(STUDY MATERIAL)

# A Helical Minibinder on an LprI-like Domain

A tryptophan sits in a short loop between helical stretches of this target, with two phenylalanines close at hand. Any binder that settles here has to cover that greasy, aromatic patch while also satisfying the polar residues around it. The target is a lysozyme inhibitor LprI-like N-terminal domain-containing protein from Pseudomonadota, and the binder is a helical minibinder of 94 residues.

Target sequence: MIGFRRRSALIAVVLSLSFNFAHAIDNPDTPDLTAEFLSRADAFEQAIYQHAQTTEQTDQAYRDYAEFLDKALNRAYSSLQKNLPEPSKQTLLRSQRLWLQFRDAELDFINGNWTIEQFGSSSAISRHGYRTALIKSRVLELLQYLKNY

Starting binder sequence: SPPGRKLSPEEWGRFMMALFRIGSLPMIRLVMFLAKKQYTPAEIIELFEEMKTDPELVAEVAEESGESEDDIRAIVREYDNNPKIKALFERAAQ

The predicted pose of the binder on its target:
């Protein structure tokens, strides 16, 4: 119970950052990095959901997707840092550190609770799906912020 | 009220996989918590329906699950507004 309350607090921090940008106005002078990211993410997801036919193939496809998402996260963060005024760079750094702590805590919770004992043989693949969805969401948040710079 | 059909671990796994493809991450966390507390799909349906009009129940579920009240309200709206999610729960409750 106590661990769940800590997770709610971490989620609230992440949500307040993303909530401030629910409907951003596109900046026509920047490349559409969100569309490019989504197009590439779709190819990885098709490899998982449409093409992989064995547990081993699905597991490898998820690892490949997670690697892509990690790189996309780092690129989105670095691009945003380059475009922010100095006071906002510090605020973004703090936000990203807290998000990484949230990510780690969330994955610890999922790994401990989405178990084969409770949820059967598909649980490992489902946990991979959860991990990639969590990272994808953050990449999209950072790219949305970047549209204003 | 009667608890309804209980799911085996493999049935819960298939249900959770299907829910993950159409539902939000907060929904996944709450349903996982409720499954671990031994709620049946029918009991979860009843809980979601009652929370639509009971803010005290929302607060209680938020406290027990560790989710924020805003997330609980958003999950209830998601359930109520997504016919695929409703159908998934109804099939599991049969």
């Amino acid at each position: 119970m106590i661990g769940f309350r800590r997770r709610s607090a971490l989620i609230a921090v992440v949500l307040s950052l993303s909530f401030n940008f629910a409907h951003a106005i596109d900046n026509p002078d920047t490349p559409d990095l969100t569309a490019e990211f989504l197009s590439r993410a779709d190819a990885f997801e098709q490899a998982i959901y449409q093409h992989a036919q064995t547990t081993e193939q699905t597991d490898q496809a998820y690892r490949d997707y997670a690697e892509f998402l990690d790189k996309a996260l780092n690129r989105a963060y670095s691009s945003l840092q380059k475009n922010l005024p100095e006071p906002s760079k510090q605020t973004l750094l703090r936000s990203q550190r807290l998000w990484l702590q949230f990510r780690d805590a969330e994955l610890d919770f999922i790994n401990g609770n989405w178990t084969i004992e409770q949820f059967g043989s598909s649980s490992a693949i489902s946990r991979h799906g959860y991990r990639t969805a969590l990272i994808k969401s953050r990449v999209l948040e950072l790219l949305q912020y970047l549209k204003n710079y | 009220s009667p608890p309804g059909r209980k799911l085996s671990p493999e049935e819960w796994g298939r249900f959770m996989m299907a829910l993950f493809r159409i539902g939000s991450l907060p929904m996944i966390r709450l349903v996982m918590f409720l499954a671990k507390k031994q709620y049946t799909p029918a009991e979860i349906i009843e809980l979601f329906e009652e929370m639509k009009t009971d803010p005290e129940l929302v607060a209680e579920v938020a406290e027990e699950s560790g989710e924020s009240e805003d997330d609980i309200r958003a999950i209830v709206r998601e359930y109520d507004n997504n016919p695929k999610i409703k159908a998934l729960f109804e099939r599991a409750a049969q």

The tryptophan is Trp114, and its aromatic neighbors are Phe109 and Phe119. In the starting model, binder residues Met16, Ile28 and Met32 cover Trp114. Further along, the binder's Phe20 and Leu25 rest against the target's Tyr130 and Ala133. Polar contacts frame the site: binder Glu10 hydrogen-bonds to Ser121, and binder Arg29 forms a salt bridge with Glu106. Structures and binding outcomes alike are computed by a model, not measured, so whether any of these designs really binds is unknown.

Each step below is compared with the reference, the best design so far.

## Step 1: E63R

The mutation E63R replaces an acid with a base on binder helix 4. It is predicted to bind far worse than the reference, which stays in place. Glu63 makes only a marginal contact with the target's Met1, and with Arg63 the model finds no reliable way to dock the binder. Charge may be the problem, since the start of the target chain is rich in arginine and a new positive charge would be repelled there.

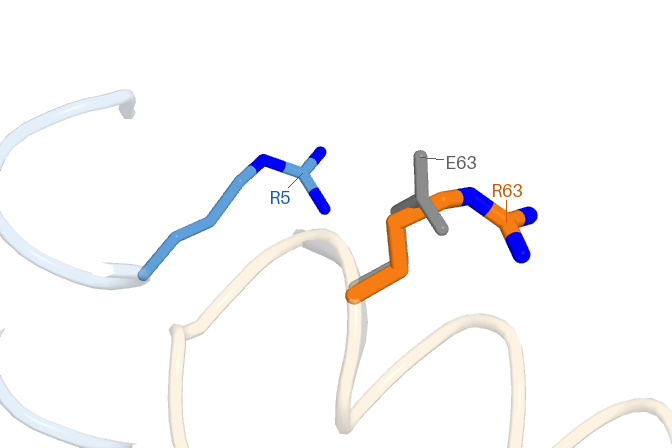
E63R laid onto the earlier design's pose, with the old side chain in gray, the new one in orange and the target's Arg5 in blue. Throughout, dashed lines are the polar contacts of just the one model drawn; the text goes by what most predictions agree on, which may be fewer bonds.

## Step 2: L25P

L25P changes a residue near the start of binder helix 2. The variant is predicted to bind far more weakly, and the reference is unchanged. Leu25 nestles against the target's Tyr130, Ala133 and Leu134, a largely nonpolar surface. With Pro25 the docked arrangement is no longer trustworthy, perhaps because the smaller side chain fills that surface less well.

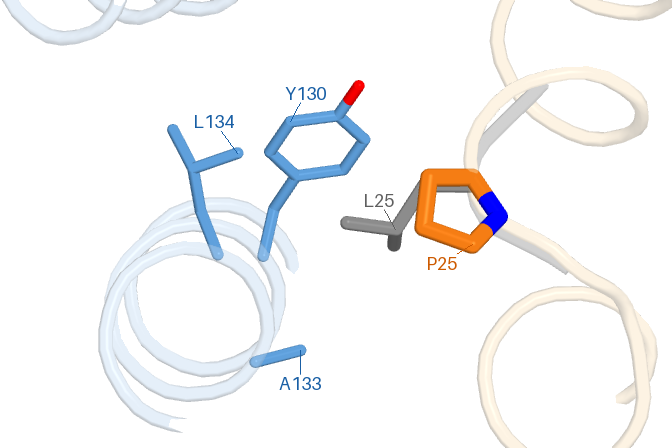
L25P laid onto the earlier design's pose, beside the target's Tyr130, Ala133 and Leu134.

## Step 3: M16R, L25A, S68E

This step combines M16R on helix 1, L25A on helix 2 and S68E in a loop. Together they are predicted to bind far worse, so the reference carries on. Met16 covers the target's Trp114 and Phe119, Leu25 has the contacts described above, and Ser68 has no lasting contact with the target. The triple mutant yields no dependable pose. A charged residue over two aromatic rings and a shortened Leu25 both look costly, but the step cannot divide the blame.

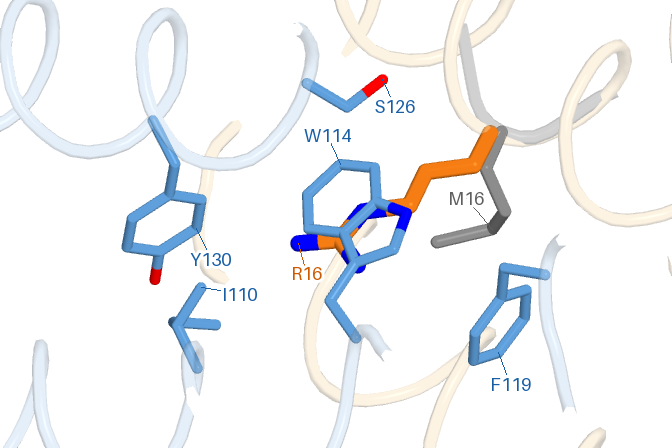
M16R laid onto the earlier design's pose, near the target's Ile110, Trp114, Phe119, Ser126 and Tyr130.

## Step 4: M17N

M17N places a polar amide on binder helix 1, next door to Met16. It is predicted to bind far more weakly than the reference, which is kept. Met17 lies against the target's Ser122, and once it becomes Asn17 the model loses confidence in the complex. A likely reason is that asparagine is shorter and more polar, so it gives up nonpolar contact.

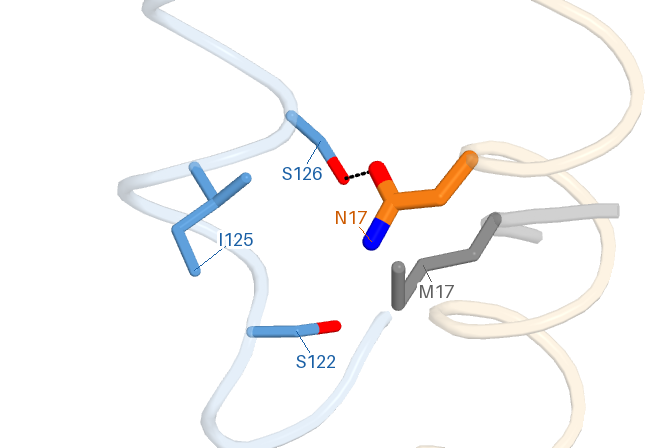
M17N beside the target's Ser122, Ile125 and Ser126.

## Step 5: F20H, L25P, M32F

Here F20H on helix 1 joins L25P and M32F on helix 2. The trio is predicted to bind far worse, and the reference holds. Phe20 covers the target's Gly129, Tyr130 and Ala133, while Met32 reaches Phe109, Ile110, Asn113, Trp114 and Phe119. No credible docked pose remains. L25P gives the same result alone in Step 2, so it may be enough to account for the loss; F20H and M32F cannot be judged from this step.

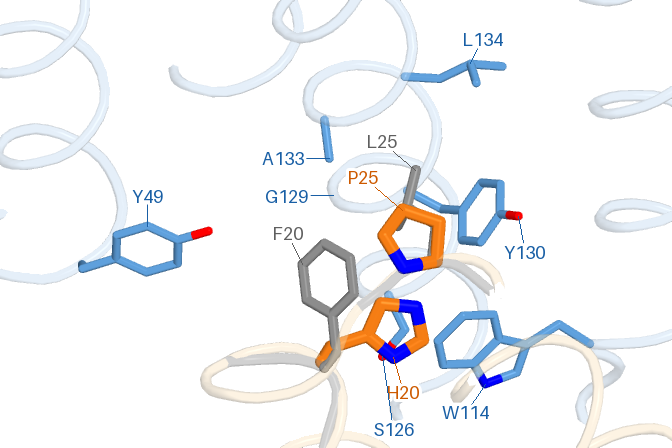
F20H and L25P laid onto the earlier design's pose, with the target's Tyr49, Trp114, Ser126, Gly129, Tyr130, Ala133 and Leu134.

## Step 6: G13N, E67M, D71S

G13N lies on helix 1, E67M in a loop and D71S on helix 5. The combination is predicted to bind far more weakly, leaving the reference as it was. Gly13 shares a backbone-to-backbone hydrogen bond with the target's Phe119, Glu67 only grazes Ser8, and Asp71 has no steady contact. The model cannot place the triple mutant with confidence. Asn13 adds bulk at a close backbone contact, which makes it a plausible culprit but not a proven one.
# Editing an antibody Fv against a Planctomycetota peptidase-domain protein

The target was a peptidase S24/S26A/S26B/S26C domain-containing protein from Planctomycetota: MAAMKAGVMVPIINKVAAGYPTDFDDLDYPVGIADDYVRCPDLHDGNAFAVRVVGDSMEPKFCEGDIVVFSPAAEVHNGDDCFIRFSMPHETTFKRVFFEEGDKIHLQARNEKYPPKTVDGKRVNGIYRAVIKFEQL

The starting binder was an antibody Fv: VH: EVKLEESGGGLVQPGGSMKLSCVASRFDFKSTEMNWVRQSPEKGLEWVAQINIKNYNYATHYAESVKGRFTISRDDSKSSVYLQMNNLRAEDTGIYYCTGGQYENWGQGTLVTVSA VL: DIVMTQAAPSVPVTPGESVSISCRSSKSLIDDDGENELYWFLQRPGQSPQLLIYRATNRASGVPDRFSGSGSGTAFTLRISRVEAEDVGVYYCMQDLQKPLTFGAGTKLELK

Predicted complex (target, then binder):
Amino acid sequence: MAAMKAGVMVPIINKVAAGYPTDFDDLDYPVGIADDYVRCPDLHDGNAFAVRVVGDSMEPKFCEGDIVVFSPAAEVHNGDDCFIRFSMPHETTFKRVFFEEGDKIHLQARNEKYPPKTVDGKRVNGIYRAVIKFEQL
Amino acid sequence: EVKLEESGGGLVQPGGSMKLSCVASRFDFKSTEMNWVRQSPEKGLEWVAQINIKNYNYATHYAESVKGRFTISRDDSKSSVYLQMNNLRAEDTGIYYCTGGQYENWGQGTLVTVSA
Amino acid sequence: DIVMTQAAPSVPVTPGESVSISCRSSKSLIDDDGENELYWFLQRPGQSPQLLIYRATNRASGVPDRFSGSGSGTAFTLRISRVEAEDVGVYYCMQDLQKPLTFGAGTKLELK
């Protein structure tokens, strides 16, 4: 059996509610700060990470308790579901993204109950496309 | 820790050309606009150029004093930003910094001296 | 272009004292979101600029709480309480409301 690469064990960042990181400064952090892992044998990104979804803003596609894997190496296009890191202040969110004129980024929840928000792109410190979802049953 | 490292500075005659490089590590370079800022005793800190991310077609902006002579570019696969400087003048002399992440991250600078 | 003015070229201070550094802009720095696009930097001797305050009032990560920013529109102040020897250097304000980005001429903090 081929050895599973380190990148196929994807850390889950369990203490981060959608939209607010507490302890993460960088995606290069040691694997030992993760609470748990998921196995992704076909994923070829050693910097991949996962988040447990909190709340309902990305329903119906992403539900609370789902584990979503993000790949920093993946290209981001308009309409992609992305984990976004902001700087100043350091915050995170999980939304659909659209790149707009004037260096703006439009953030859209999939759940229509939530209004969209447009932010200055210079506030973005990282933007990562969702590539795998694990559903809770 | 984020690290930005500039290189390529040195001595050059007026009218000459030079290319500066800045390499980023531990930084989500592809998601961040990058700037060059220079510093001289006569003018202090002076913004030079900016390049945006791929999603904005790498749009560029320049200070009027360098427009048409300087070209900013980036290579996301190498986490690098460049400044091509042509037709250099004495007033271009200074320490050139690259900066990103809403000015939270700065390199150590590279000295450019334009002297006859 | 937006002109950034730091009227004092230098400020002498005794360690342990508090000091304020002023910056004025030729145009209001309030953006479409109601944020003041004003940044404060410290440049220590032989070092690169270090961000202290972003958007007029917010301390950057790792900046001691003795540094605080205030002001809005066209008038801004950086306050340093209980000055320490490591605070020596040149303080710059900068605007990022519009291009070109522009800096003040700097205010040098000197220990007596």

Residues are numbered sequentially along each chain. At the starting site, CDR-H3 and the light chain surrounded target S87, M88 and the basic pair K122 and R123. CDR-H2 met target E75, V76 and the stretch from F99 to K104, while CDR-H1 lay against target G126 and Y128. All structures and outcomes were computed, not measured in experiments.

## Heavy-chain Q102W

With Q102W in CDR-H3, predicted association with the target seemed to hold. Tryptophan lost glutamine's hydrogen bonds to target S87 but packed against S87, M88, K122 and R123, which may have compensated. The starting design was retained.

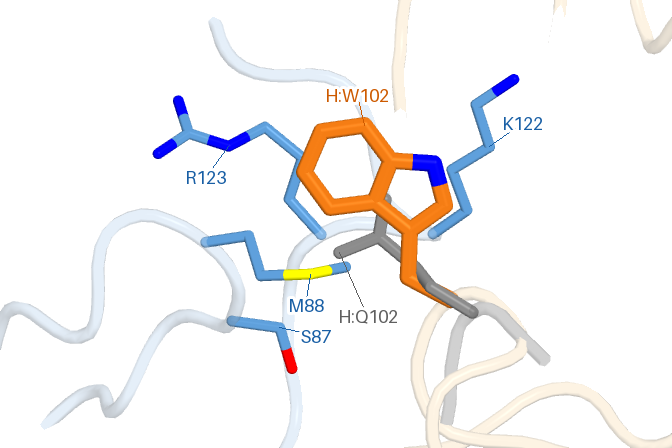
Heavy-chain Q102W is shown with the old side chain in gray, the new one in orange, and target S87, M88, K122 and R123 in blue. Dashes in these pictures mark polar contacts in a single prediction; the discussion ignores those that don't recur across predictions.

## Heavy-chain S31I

(End STUDY MATERIAL)

» **WHAT YOU HAVE TO DO**
Repeat exactly, and only, the entries from the line with "Each step below" through the line with "## Step 3: M16R, L25A, S68E". Pictures are skipped.

» **REPLY TO THE EXERCISE**
Each step below is compared with the reference, the best design so far.

## Step 1: E63R

The mutation E63R replaces an acid with a base on binder helix 4. It is predicted to bind far worse than the reference, which stays in place. Glu63 makes only a marginal contact with the target's Met1, and with Arg63 the model finds no reliable way to dock the binder. Charge may be the problem, since the start of the target chain is rich in arginine and a new positive charge would be repelled there.

E63R laid onto the earlier design's pose, with the old side chain in gray, the new one in orange and the target's Arg5 in blue. Throughout, dashed lines are the polar contacts of just the one model drawn; the text goes by what most predictions agree on, which may be fewer bonds.

## Step 2: L25P

L25P changes a residue near the start of binder helix 2. The variant is predicted to bind far more weakly, and the reference is unchanged. Leu25 nestles against the target's Tyr130, Ala133 and Leu134, a largely nonpolar surface. With Pro25 the docked arrangement is no longer trustworthy, perhaps because the smaller side chain fills that surface less well.

L25P laid onto the earlier design's pose, beside the target's Tyr130, Ala133 and Leu134.

## Step 3: M16R, L25A, S68E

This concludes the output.